I pull out of Gen and Olivia's embrace, using my bloody hands to push the hair out of my face. “Stop. Just stop.” I wonder if anyone can hear me over the downpour. I can see their mouths moving. See Grant holding Andy by the collar, pushing him back. Away from me.
“He’s been working with Ian the whole time.” “He’s been lying to you.” “Look at the blast! He was hired to watch us.” “He’s a liar!”
A steady pulse of conflict thrums between me and all of them and I feel it now—the distance, the one that seems to follow me. And for the longest time I thought other people created it but maybe it’s just another way I’ve protected all of them.

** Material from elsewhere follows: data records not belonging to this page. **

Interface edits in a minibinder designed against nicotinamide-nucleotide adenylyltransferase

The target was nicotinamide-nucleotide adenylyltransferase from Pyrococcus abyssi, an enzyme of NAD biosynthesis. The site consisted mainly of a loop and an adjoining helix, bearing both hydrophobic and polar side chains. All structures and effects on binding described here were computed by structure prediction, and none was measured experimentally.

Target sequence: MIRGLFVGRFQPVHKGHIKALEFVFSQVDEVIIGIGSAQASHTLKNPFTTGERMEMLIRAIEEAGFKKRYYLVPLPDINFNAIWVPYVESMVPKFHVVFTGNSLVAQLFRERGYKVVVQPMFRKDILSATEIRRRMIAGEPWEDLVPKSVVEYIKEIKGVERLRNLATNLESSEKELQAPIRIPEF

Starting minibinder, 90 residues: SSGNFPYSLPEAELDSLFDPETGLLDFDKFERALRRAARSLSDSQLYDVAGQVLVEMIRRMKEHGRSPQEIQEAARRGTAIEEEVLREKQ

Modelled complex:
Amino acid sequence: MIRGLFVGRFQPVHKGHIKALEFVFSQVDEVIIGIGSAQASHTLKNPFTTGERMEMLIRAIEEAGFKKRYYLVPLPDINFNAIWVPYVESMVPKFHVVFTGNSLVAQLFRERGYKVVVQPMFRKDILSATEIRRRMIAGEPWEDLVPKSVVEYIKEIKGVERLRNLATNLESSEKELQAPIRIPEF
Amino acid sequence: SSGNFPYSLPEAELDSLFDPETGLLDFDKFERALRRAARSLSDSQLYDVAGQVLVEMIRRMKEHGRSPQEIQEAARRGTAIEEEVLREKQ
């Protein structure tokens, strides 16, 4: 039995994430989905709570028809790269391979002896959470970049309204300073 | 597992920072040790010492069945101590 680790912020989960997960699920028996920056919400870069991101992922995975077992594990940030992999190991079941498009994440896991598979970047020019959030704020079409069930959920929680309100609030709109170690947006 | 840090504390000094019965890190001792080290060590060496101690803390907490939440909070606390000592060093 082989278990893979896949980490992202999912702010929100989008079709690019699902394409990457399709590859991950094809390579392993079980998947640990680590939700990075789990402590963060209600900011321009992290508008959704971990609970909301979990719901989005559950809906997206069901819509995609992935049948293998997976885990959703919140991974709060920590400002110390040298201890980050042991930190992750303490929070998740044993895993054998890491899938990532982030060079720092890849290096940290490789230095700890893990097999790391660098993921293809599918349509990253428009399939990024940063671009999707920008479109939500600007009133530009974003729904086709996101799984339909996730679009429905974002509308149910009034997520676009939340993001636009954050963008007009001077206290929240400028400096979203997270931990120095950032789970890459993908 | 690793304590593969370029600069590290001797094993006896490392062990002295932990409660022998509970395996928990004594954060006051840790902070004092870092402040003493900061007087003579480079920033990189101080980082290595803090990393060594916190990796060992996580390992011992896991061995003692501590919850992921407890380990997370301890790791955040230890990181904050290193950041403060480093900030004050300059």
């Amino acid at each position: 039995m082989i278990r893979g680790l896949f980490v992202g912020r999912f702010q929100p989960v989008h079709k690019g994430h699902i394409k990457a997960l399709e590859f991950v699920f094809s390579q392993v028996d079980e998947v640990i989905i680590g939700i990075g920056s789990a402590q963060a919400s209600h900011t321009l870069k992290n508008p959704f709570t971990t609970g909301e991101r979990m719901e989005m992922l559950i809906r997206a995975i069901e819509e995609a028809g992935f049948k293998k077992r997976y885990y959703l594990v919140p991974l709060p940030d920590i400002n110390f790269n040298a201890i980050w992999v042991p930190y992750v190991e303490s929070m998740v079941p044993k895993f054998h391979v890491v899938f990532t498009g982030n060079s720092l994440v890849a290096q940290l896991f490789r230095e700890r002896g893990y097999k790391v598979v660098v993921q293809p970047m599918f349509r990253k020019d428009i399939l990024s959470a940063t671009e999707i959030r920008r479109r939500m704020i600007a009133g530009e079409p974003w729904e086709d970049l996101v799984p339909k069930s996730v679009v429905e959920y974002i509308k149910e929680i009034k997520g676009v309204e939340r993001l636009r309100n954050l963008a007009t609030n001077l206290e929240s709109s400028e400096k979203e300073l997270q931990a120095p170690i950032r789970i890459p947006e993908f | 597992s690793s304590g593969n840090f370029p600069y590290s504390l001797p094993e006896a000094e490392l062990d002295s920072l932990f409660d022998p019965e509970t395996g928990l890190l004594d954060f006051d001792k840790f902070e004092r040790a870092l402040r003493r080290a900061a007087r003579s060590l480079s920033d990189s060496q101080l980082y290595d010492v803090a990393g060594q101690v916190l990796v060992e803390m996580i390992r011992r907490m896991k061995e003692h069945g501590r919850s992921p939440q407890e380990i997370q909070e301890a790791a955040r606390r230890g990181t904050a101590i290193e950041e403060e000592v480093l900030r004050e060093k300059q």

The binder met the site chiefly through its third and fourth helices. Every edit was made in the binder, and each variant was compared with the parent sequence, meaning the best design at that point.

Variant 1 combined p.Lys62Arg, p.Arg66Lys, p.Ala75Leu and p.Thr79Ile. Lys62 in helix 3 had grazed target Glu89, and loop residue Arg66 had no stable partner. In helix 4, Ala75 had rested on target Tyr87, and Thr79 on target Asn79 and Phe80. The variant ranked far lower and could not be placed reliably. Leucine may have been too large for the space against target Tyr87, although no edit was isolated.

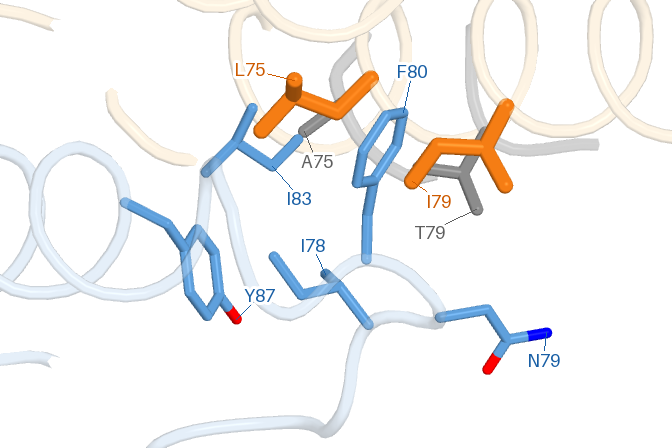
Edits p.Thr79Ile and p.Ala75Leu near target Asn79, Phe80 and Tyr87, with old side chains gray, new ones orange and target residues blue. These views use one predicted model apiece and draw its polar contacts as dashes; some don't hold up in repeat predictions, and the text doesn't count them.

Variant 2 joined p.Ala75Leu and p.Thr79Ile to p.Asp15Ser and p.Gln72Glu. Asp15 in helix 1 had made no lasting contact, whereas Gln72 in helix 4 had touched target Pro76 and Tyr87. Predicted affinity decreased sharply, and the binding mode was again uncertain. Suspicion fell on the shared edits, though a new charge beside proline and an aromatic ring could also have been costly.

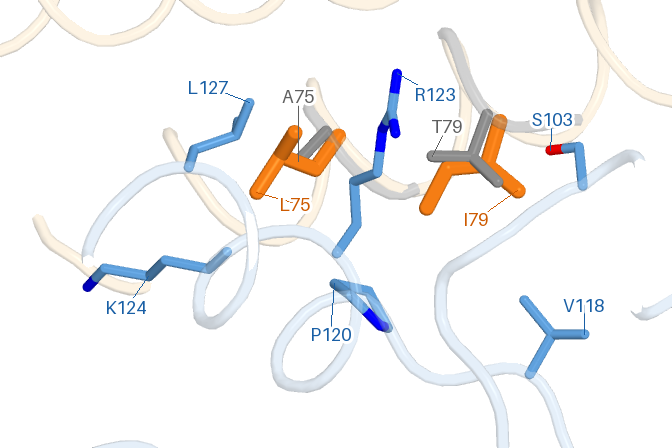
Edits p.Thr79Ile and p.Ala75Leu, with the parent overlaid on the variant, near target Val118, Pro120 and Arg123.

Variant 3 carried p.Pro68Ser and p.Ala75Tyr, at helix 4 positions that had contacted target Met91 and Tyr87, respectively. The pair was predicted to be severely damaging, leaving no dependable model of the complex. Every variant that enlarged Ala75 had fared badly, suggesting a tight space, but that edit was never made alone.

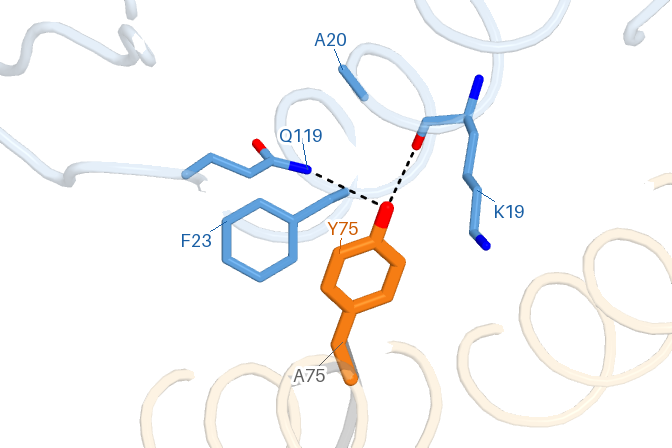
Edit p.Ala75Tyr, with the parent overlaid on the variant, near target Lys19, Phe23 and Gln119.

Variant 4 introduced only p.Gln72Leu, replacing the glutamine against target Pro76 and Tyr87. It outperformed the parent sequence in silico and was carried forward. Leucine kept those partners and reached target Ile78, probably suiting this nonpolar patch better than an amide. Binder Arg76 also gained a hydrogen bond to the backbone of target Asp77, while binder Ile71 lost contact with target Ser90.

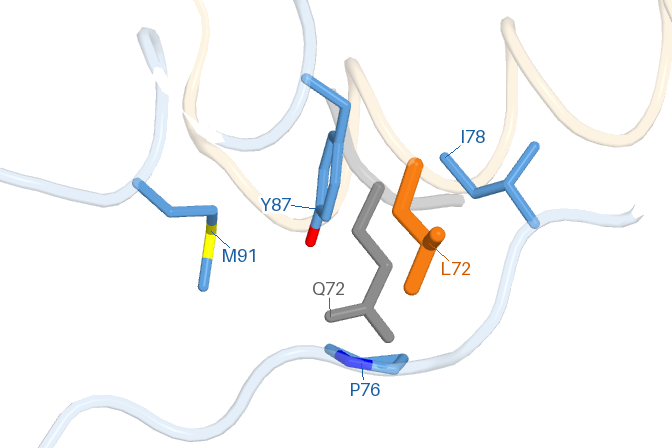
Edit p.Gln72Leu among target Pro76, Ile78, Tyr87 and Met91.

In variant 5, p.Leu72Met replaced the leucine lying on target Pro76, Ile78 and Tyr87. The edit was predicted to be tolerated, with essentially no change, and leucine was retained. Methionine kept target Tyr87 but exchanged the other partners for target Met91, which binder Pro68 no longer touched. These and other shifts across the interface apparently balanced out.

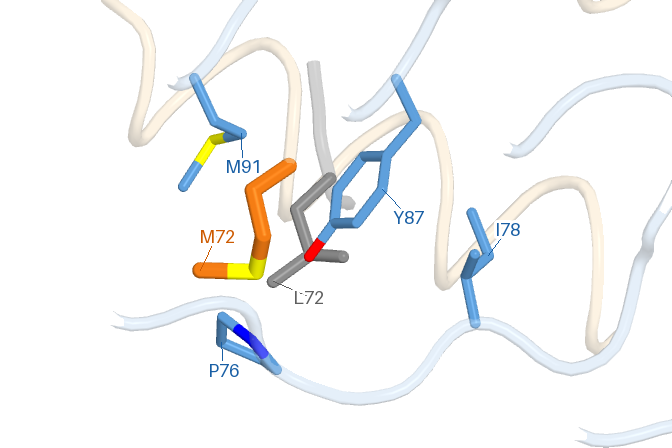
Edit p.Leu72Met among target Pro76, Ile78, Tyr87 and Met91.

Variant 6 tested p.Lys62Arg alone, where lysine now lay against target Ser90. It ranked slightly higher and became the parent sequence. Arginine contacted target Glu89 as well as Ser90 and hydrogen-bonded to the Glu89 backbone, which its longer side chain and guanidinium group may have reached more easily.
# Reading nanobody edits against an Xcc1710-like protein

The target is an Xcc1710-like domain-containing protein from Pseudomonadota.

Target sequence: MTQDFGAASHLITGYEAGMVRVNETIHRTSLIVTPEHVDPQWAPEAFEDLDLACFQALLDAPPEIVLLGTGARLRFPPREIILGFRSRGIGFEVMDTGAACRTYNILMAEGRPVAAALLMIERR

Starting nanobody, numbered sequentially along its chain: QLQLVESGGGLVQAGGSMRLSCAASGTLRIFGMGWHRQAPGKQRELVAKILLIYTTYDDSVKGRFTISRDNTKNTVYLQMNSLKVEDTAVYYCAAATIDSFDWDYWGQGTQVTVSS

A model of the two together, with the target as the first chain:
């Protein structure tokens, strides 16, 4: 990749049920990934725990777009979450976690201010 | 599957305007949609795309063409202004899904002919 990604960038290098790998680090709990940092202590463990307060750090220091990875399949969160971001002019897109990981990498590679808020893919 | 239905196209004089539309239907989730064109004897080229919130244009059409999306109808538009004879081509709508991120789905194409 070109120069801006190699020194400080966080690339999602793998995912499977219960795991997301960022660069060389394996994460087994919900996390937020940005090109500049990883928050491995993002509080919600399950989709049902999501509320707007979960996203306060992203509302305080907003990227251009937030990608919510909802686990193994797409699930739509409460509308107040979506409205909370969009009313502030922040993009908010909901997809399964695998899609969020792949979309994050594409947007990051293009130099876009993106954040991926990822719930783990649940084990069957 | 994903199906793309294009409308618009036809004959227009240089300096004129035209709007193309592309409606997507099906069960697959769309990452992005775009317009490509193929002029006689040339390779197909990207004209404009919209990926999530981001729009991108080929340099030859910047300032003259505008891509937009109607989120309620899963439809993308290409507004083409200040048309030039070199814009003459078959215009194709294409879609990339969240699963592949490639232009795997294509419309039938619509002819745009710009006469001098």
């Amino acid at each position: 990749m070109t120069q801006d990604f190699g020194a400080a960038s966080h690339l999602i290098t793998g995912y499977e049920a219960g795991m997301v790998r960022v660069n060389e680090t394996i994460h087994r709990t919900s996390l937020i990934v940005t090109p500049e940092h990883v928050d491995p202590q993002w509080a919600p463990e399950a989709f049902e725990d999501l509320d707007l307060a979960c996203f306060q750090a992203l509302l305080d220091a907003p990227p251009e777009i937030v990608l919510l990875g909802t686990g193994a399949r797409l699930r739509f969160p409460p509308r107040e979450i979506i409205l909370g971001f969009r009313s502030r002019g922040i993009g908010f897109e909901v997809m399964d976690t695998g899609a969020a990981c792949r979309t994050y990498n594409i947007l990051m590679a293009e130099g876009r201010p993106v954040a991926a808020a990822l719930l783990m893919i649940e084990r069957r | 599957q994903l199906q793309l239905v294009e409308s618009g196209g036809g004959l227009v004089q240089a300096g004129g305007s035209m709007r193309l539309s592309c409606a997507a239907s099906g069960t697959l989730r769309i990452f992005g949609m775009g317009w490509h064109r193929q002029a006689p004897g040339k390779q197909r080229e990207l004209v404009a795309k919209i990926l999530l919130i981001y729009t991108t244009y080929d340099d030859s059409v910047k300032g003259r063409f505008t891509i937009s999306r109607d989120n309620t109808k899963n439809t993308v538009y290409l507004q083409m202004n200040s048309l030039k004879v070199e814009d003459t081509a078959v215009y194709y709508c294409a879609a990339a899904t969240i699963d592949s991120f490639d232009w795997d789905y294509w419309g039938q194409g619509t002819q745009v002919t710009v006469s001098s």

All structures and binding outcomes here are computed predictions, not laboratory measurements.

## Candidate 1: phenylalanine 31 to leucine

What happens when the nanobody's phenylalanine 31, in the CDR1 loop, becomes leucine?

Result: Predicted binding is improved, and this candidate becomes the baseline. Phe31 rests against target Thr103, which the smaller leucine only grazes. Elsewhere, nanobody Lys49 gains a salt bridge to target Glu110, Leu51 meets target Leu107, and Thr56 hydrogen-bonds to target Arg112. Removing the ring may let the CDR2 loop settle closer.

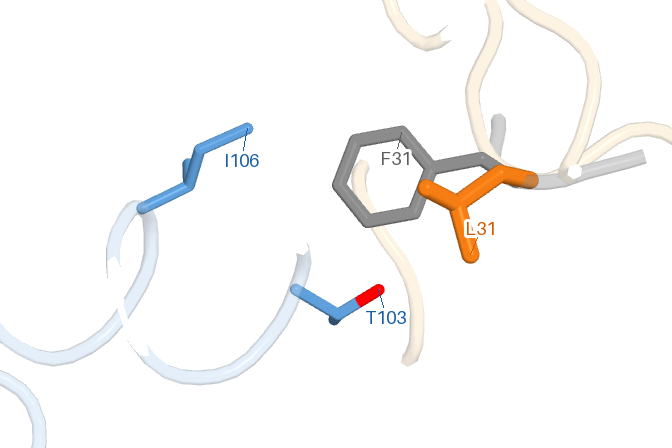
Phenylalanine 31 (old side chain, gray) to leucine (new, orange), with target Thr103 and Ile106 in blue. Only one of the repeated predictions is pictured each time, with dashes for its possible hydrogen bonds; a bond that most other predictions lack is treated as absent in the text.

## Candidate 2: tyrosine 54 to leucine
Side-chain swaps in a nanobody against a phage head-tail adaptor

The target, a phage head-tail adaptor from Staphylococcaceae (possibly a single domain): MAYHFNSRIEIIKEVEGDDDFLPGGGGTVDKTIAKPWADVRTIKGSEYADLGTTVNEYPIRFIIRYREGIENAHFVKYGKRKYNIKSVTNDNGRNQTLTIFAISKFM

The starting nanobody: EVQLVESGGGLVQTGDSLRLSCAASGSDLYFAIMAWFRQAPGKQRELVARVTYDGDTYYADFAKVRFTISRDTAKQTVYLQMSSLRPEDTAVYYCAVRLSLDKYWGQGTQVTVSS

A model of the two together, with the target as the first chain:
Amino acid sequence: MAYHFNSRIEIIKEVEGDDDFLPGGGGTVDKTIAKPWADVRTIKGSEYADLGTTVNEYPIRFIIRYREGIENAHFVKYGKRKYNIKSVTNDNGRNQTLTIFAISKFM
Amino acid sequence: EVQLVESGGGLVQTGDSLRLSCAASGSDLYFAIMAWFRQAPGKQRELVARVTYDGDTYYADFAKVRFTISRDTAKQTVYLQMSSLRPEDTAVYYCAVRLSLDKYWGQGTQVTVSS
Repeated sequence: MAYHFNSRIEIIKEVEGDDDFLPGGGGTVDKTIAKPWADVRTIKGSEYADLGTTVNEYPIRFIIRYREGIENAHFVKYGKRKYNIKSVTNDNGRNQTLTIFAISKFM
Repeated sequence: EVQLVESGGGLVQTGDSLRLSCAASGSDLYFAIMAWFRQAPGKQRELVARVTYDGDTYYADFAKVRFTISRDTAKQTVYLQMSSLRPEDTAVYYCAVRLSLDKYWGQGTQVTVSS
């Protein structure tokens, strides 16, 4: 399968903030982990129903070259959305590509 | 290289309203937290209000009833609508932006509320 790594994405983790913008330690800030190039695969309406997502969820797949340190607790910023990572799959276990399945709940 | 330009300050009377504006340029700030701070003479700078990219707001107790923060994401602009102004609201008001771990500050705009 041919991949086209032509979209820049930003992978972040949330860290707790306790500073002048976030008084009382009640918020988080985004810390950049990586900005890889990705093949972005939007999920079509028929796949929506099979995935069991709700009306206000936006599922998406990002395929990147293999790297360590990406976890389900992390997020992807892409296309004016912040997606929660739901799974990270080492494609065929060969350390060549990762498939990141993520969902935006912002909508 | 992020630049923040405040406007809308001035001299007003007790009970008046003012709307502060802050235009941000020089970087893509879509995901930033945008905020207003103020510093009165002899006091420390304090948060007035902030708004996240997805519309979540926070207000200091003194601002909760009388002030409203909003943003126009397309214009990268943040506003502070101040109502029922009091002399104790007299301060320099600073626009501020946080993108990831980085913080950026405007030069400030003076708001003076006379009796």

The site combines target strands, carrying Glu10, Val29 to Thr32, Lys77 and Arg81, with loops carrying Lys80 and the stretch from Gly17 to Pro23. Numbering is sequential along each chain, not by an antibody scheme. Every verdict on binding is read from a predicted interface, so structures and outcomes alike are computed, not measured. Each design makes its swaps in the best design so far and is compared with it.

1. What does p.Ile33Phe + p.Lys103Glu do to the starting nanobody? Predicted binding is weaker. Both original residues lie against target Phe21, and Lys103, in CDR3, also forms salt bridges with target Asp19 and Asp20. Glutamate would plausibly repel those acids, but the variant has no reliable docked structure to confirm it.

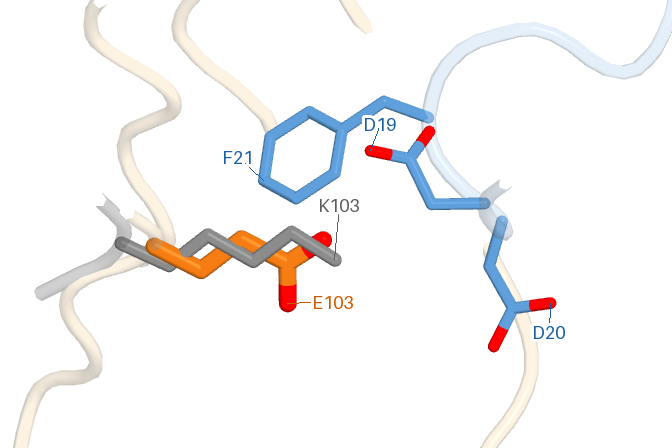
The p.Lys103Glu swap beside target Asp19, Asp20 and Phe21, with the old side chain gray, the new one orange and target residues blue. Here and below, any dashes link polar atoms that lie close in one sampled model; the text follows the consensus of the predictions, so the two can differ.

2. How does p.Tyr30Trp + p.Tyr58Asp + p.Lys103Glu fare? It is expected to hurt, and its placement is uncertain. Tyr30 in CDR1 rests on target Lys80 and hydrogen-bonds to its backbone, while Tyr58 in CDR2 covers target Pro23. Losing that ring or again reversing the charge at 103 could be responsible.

I step backward, feeling rain or tears or both fanning my cheeks. Grant said this would happen. He said I’d come here and mess things up. He’s always right.
“Sloane,please!Please!” Andy’s shout breaks the night air, heated and desperate. That false promise lives somewhere inside it, but he was never mine—I know that now.
Grant shoves him back. Ben grabs his arms, keeping him from me and even though I want to look away, I can’t. The agony in his eyes tells a different story than the mouths around me, than this throbbing ache between us. Will it hurt more if I step forward or back?
“Hey. Hey—” Pale hands are on my face, shifting my focus. “We need to go, Sloane.” Jean takes his jacket off wrapping me in its dry interior. “We have to go.” His body is a shield between me, my brother, the world of Astor… and Andy.
Andy.
I see the door to the art show open, Elliot standing there, his victory carved into the sharp lines of his smile, celebrating the knowledge that I am exactly who he said I was. Exactly who they’ve all said I was. I look back at Andy one last time, let my eyes linger on the expression I’ve worn so many times. The one you wear when you realize someone’s leaving. When they’ve left.
Fingers in my hair stir me from my sleep and I’m not sure if it’s twilight or dawn as gray light peaks between the blinds of the unfamiliar space. It takes a second to remember that Jean put me up in a hotel. We didn’t talk much, but he agreed to not tell anyone where I was as I turned the location off on my phone. It’s a formula I’ve followed a few times now—to disappear.
Somehow she always finds me.
Evie’s fingers untangle my blonde strands the way I’d sometimes let her do late at night, when she thought I was sleeping. When I needed her as much as she needed me, but I’d never tell her that.
I roll over, see her lined face, dark circles framing her eyes, a crease between her brows, a woman who's been worried foryears. “I think...I really need you.” I don’t know if I meant to say it out loud, but there it is out in the open. I roll my lips together, pursing them to the side, as if the movement will hold back the tears that are already falling.
“Oh honey.” She pulls me into her and even though her embrace was never a place I wanted to be, the comfortable familiarity of her arms is the kind that can only be achieved when someone's wrapped you in them a thousand times over. Where Connie's arms always felt like they were slipping away, Evie's were a constant looming thing, silently begging me to fall into them. I let myself inhale her powdery lemon scent, the poison edge of the Aqua-net missing, her hair in a low unwashed bun.